Task description>
In the records that follow, the lines from the one containing "All structures here" to the one containing "## The two helices and the loop between them", inclusive, are to be given again exactly.

-- Records follows --

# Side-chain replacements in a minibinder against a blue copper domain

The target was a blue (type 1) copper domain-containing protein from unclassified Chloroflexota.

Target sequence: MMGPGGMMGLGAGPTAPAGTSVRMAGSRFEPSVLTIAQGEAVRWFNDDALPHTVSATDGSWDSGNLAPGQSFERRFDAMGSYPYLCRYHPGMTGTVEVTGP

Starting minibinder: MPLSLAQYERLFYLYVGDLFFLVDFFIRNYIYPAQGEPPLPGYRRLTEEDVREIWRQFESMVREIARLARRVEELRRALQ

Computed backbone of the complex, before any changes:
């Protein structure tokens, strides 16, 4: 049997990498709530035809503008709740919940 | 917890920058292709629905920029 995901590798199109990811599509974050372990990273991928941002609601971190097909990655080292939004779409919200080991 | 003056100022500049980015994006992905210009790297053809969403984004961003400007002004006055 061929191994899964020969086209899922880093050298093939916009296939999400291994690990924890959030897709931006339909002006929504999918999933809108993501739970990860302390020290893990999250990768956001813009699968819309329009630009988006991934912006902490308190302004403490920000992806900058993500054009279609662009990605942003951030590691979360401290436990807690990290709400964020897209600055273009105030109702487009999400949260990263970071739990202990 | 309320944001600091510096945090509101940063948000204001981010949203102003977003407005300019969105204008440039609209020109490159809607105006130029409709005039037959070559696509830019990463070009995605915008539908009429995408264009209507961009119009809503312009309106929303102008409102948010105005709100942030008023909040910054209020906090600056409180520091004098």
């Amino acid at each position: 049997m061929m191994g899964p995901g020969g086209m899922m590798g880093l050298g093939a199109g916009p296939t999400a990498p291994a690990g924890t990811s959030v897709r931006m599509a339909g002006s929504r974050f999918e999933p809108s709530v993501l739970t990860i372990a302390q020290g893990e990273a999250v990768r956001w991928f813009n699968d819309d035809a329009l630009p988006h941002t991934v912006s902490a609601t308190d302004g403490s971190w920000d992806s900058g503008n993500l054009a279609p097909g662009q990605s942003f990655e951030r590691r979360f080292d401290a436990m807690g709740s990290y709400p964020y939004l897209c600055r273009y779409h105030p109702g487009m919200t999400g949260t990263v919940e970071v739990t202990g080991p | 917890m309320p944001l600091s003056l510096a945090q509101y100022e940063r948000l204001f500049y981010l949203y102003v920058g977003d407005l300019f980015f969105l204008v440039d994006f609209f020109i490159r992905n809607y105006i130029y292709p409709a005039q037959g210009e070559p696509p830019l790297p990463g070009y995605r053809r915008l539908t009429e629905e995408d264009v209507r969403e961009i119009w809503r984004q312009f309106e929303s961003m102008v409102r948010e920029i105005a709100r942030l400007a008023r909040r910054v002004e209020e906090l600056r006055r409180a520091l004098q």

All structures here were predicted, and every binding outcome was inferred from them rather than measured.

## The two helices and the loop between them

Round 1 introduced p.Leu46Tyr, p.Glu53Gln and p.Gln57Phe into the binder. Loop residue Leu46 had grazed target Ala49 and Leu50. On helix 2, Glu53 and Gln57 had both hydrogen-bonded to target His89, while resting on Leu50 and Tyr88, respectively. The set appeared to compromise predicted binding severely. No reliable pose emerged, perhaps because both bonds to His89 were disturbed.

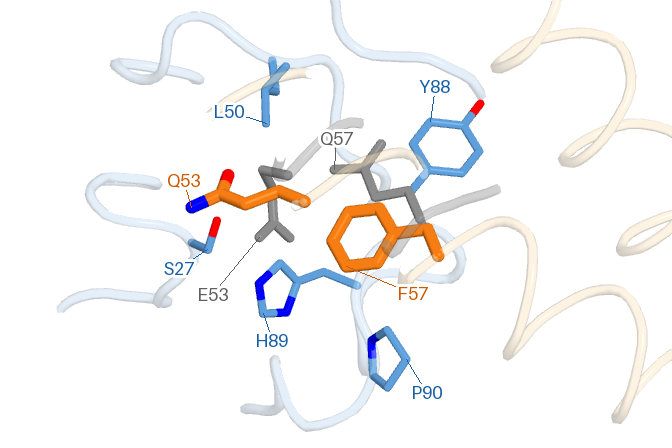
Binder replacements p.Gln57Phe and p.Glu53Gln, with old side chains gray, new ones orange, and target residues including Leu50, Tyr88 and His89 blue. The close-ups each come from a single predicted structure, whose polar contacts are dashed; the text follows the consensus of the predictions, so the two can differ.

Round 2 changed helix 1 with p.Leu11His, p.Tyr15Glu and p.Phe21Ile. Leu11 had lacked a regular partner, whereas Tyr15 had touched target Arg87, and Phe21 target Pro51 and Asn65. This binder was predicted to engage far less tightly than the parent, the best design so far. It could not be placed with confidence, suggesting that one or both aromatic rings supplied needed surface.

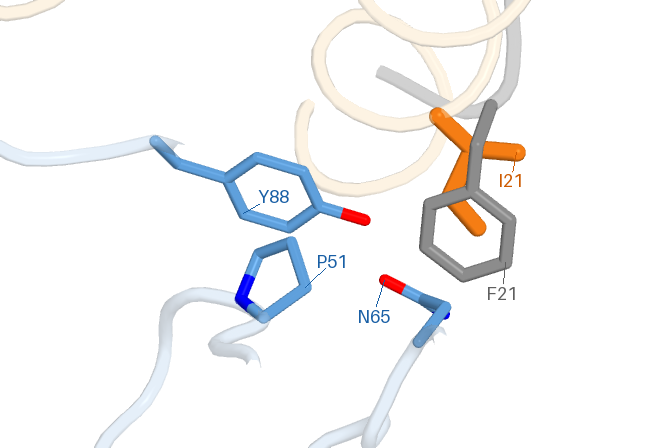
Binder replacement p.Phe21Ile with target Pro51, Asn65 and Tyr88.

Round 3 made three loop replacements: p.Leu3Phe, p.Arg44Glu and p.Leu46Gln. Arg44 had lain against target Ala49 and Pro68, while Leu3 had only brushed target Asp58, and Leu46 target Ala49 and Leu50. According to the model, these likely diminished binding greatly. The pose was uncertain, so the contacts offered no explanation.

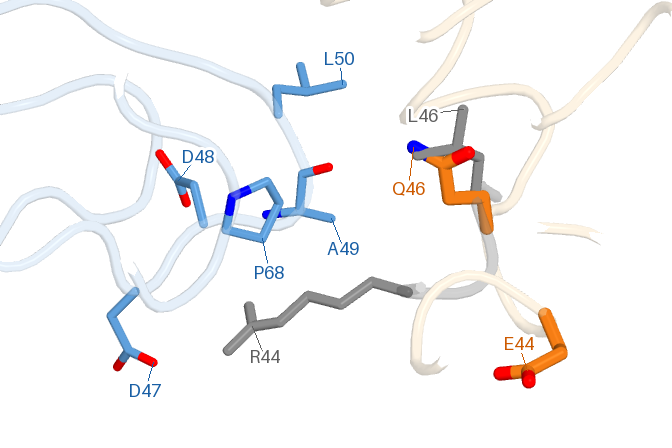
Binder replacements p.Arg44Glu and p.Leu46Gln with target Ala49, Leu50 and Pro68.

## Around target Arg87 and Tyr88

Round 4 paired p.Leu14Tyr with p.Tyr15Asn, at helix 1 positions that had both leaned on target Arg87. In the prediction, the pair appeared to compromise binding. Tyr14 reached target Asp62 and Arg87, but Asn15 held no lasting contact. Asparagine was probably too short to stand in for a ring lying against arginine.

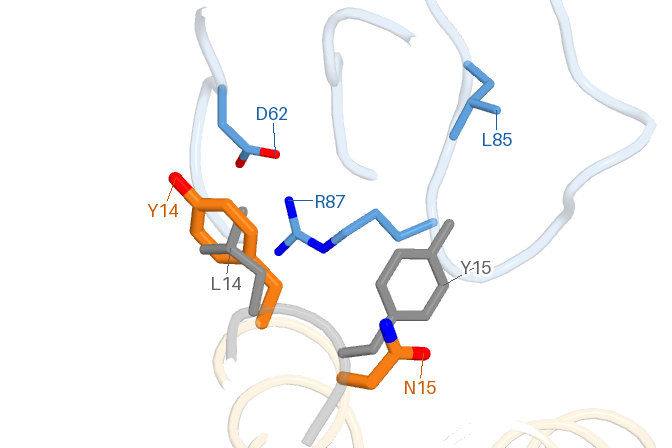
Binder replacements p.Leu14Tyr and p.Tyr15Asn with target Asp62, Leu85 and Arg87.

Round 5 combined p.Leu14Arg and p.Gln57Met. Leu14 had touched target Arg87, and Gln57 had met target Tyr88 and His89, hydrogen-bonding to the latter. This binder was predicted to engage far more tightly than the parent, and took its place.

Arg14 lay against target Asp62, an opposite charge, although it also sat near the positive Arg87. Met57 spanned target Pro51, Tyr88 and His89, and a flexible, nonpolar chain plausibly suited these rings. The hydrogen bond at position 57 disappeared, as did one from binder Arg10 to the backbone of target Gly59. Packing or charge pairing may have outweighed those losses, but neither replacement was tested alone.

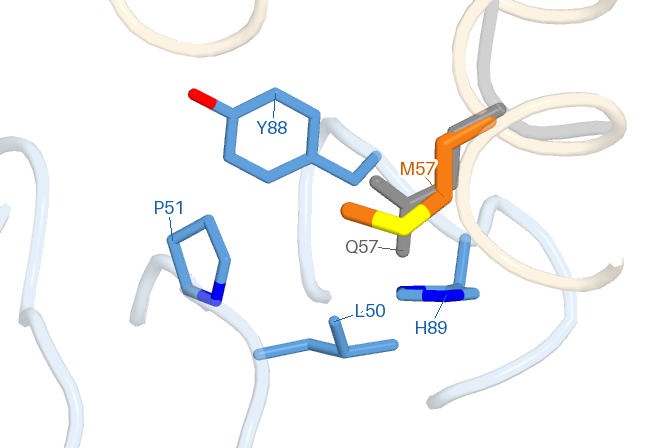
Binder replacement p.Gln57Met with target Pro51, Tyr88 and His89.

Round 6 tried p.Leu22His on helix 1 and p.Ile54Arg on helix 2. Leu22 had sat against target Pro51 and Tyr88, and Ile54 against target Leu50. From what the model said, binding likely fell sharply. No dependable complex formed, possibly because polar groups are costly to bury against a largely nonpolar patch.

-- Records concluded --

Exercise result>
All structures here were predicted, and every binding outcome was inferred from them rather than measured.

## The two helices and the loop between them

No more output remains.